One of these is Kiroro, which enjoys a particularly long snow season till early May and receives about 21m of snowfall annually – the highest in Japan. When one might need a break from extreme winter sports, a slew of other winter activities including ice fishing and horseback riding can be arranged. And when the snow melts, an abundance of summer activities await, from mountain biking and golfing to nature walks and coastal town visits.
Kiroro Peak, the third in Club Med’s portfolio in Hokkaido, also showcases how the group has been upscaling its facilities and all-inclusive holiday packages in recent times. Present in 30 countries across nearly 70 resorts, 85 per cent of its portfolio are now rated under the Premium & Exclusive Collection category.
(Related: Live, eat, and make craft at Maana Kiyomizu in Kyoto)
A bountiful spread at Haku
A highlight is the elevated buffet style cuisine, which it does exceptionally well in Japan. With a focus on regional and seasonal food products, there is no lack of ultra-fresh Hokkaido produce to savor. There are do-it-yourself kaisendons (fresh seafood rice bowls) at breakfast and sashimi at dinner, as well as seasonal fruits like mikan (mandarin oranges) and even luscious cheeses made from creamy Hokkaido cow milk.
For even more local culinary delights, check out the various specialty restaurants. For instance, Haku, Club Med Tomamu’s yakiniku joint features premium beef cuts, Hokkaido king crab, and local vegetables while Mina Mina, the nabe or hotpot restaurant at Club Med Sahoro offers up fresh seafood.
Junior Family Superior Room with tatami mats at Club Med Kiroro Peak
Back at Kiroro Peak, the alpine chic rooms are given a Japanese spin with patterned fabric motifs and tatami mats. My family deluxe room included a spacious living room that comes with a fold-out sofa bed.
The self-contained resorts also offer a host of apres-ski options so that guests need not venture into the cold after dark. Nothing beats a restorative soak in a Japanese ofuro bath – this is available at both Tomamu and Kiroro Peak – but a relaxing hour spent lounging at Tomamu’s Mina Mina Beach, the largest heated indoor wave pool in Japan, certainly came a close second.

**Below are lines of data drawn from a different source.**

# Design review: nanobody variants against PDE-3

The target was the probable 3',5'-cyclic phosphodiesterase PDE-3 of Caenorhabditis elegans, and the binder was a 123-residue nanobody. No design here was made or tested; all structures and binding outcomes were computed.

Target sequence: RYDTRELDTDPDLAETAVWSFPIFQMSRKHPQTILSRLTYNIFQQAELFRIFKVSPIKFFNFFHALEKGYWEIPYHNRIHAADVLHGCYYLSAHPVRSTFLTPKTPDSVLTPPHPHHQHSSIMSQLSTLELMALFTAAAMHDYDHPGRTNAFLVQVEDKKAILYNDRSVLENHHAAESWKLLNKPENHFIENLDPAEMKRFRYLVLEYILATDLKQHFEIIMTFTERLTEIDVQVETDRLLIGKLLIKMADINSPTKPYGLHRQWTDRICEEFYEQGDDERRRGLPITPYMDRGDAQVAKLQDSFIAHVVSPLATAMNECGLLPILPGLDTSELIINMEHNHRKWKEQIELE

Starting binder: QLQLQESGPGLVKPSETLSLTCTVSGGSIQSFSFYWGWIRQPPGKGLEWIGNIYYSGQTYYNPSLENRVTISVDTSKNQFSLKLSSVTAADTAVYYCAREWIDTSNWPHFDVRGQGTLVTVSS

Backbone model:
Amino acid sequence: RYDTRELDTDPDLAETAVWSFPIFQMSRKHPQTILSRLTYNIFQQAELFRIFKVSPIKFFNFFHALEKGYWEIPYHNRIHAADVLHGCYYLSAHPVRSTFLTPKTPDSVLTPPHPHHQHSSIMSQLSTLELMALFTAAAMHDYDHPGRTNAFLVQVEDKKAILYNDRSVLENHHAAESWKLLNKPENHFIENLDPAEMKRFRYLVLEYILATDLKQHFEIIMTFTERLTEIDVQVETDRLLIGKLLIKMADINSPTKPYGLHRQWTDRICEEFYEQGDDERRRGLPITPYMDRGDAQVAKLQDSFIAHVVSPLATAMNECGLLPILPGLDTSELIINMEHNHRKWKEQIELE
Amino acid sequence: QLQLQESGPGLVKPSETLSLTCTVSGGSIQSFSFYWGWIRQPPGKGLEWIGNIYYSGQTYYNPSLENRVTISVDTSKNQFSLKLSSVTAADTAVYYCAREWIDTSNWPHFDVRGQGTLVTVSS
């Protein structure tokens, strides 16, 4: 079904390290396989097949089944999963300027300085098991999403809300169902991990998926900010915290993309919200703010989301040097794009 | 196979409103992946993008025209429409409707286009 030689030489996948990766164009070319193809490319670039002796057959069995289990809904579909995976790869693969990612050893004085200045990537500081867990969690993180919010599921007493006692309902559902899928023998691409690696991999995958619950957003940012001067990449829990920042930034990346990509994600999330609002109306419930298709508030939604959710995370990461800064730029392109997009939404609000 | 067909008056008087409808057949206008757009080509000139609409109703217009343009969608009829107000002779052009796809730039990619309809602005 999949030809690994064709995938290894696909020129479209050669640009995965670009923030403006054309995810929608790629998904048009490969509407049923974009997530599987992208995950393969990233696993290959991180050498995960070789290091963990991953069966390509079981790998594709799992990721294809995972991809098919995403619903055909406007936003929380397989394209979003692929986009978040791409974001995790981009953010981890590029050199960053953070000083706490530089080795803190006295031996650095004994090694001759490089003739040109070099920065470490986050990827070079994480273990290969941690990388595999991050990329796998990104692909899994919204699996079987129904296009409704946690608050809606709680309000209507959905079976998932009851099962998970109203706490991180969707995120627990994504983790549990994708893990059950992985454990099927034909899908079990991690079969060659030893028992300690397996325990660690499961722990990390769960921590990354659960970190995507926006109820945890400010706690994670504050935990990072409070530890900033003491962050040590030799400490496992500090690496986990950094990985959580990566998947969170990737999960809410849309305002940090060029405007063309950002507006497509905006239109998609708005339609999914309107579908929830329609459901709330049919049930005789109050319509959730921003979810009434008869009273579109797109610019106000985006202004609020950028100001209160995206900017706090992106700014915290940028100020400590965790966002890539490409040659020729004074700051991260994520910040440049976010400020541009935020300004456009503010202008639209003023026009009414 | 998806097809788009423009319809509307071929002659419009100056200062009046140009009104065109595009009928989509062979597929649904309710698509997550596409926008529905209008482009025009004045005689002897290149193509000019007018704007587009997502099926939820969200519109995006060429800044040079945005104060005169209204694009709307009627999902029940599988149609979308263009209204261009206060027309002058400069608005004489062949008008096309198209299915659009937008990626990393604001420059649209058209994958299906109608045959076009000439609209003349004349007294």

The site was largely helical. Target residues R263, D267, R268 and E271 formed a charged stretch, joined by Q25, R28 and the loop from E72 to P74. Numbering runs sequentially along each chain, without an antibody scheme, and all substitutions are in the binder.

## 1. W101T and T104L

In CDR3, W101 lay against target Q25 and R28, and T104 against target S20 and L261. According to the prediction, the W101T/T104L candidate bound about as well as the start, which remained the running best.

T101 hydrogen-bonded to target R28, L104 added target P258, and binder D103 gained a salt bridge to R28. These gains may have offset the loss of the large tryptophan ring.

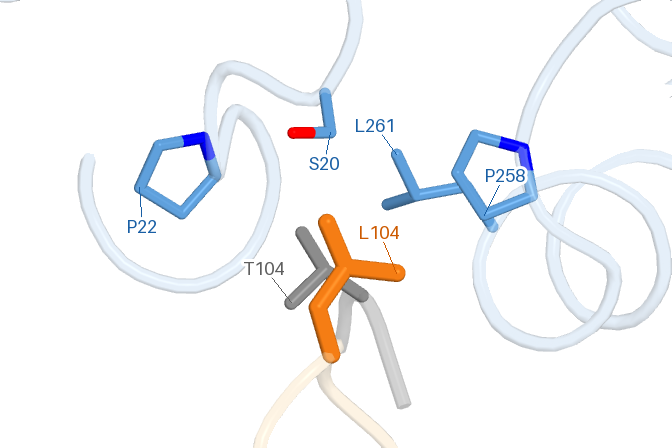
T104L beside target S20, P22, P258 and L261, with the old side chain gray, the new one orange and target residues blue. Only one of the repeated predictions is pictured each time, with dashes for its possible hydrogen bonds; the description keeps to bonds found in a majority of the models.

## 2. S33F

The nightly live entertainment options range from musical numbers to acrobatic displays performed by the multi-talented G.Os and on occasion, include guest shows like a Japanese taiko drum performance. For more intimacy, I enjoyed the speakeasy vibes of Nest, the premium whiskey and sake bar at Tomamu.

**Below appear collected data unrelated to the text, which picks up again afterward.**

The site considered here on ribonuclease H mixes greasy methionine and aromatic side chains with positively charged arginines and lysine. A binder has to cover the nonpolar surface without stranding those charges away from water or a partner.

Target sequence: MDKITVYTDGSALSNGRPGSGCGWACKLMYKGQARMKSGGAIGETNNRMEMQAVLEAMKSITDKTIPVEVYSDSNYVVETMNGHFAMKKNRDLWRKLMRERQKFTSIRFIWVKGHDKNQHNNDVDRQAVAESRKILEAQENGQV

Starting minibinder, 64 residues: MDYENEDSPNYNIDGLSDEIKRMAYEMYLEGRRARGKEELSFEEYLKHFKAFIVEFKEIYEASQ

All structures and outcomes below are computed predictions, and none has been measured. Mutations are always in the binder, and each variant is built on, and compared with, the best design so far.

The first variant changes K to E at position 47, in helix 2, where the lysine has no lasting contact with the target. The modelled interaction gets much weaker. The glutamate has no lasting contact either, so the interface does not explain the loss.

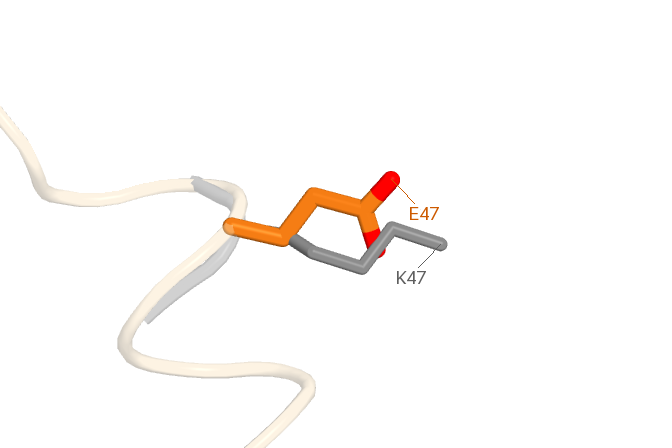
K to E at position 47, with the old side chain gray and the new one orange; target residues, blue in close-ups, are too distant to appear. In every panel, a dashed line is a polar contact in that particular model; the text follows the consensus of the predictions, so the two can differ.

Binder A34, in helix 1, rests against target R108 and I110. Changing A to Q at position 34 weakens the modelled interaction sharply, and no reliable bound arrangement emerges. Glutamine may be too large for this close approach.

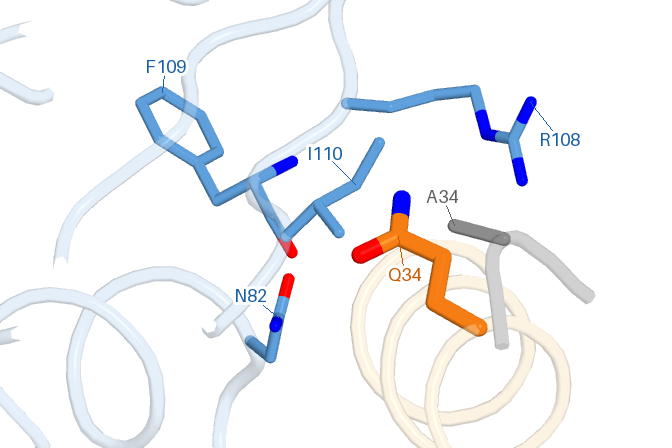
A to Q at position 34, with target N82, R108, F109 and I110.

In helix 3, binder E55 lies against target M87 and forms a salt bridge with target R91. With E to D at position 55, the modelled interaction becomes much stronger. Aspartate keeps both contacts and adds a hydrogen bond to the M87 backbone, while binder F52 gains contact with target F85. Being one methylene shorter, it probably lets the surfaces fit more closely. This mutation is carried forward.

Still, the picture perfect snowscapes are the undoubted showstoppers of a Hokkaido trip. For those less inclined towards extreme sports, strap on a pair of snowshoes for a stunning hike through the wintry woods. It is hands down the best way to savor the tactile sensations of walking through powder snow. And of course, be prepared to duck because you never know when a friendly snowball might be tossed your way.